ACTIVITY:
Scan the listing below and copy each line holding the word "beside".

RECORDS FOR THIS TASK:
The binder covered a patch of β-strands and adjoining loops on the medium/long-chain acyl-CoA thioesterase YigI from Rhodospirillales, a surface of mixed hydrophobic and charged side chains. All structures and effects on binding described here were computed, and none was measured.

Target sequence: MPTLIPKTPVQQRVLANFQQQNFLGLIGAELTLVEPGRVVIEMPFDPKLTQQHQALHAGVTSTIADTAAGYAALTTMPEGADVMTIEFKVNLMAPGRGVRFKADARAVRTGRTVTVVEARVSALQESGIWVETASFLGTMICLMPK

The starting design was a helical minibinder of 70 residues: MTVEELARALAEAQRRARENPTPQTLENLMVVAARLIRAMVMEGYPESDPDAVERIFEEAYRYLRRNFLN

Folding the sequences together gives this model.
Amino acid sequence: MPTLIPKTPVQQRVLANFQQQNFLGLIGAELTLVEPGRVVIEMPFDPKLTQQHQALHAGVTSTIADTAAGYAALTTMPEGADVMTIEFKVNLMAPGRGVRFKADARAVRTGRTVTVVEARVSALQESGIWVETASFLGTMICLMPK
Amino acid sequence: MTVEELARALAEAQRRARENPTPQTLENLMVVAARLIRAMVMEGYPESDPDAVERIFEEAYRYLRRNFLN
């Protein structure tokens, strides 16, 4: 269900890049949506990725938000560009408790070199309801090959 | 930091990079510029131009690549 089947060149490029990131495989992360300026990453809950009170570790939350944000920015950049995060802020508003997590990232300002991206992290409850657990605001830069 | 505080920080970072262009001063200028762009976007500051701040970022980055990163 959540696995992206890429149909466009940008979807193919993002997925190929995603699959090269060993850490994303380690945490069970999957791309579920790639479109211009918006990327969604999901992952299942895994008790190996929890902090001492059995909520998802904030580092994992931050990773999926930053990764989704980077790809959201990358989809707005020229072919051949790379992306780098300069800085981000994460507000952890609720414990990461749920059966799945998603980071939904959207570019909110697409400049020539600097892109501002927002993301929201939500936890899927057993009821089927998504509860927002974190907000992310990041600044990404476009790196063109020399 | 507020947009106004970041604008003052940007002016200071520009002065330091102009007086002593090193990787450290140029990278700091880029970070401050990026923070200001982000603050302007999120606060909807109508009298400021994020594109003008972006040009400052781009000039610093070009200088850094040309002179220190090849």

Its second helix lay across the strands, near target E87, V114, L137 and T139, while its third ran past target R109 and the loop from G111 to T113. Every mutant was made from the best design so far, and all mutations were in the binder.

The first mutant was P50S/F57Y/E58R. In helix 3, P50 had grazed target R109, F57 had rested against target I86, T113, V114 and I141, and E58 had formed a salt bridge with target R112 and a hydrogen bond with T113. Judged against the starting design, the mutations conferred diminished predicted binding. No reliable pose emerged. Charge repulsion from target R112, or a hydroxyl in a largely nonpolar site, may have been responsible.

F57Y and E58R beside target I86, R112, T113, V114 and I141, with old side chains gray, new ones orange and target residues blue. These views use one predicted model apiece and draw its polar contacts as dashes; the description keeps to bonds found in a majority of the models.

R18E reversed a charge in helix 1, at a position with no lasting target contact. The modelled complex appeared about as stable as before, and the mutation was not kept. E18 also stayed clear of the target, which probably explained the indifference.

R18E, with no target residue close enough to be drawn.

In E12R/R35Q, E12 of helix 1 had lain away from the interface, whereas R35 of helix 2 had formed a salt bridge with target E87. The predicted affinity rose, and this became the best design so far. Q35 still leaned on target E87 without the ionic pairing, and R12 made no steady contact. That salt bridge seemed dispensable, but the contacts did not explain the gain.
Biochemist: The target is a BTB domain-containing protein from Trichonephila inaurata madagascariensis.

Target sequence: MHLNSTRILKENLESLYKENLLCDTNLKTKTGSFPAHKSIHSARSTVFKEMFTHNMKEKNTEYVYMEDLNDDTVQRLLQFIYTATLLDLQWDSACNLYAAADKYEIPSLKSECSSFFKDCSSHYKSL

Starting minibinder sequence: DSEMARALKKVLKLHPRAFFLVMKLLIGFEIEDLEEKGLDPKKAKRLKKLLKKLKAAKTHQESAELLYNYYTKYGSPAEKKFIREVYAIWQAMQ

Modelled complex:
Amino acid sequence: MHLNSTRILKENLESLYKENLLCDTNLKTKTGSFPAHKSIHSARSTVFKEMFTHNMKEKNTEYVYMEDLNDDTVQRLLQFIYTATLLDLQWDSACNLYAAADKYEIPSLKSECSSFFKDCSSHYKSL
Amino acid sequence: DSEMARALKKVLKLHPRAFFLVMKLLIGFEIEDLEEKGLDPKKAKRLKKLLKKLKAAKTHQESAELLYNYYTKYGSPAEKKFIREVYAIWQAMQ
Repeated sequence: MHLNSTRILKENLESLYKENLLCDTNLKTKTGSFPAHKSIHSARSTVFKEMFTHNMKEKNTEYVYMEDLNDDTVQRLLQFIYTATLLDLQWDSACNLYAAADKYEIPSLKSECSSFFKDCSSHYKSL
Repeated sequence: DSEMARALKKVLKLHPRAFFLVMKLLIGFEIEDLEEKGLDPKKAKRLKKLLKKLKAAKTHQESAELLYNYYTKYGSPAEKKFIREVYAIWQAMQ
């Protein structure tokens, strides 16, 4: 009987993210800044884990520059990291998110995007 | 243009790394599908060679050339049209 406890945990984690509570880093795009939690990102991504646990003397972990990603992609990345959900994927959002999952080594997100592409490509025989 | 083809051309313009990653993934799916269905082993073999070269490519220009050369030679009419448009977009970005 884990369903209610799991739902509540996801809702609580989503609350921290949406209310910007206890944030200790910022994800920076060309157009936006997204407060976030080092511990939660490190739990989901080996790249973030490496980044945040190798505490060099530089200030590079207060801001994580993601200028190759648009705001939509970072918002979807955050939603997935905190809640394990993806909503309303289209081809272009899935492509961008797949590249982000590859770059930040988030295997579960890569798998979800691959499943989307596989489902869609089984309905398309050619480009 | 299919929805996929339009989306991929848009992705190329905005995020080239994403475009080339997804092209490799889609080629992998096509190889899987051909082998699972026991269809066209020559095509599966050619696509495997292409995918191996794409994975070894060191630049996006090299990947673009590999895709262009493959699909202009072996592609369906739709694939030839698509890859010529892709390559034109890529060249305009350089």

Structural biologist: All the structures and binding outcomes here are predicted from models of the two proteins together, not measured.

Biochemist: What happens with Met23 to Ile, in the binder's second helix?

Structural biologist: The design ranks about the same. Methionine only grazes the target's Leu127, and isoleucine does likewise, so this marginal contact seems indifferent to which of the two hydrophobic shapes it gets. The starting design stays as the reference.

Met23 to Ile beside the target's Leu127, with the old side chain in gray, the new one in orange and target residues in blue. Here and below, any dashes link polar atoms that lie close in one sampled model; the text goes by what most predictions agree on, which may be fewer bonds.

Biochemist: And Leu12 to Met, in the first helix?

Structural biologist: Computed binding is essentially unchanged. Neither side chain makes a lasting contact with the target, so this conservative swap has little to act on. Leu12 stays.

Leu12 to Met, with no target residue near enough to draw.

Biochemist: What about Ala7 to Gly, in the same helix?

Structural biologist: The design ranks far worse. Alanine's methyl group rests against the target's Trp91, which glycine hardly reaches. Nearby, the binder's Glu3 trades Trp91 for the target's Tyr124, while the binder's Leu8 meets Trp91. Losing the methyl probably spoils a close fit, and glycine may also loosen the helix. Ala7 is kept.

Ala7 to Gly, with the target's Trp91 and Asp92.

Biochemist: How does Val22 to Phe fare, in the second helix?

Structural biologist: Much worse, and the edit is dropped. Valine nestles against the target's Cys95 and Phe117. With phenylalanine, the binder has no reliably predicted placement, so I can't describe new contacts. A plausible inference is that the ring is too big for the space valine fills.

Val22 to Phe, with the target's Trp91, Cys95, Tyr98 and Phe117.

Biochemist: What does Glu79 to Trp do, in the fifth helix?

SOLUTION TO THIS TASK:
F57Y and E58R beside target I86, R112, T113, V114 and I141, with old side chains gray, new ones orange and target residues blue. These views use one predicted model apiece and draw its polar contacts as dashes; the description keeps to bonds found in a majority of the models.
Met23 to Ile beside the target's Leu127, with the old side chain in gray, the new one in orange and target residues in blue. Here and below, any dashes link polar atoms that lie close in one sampled model; the text goes by what most predictions agree on, which may be fewer bonds.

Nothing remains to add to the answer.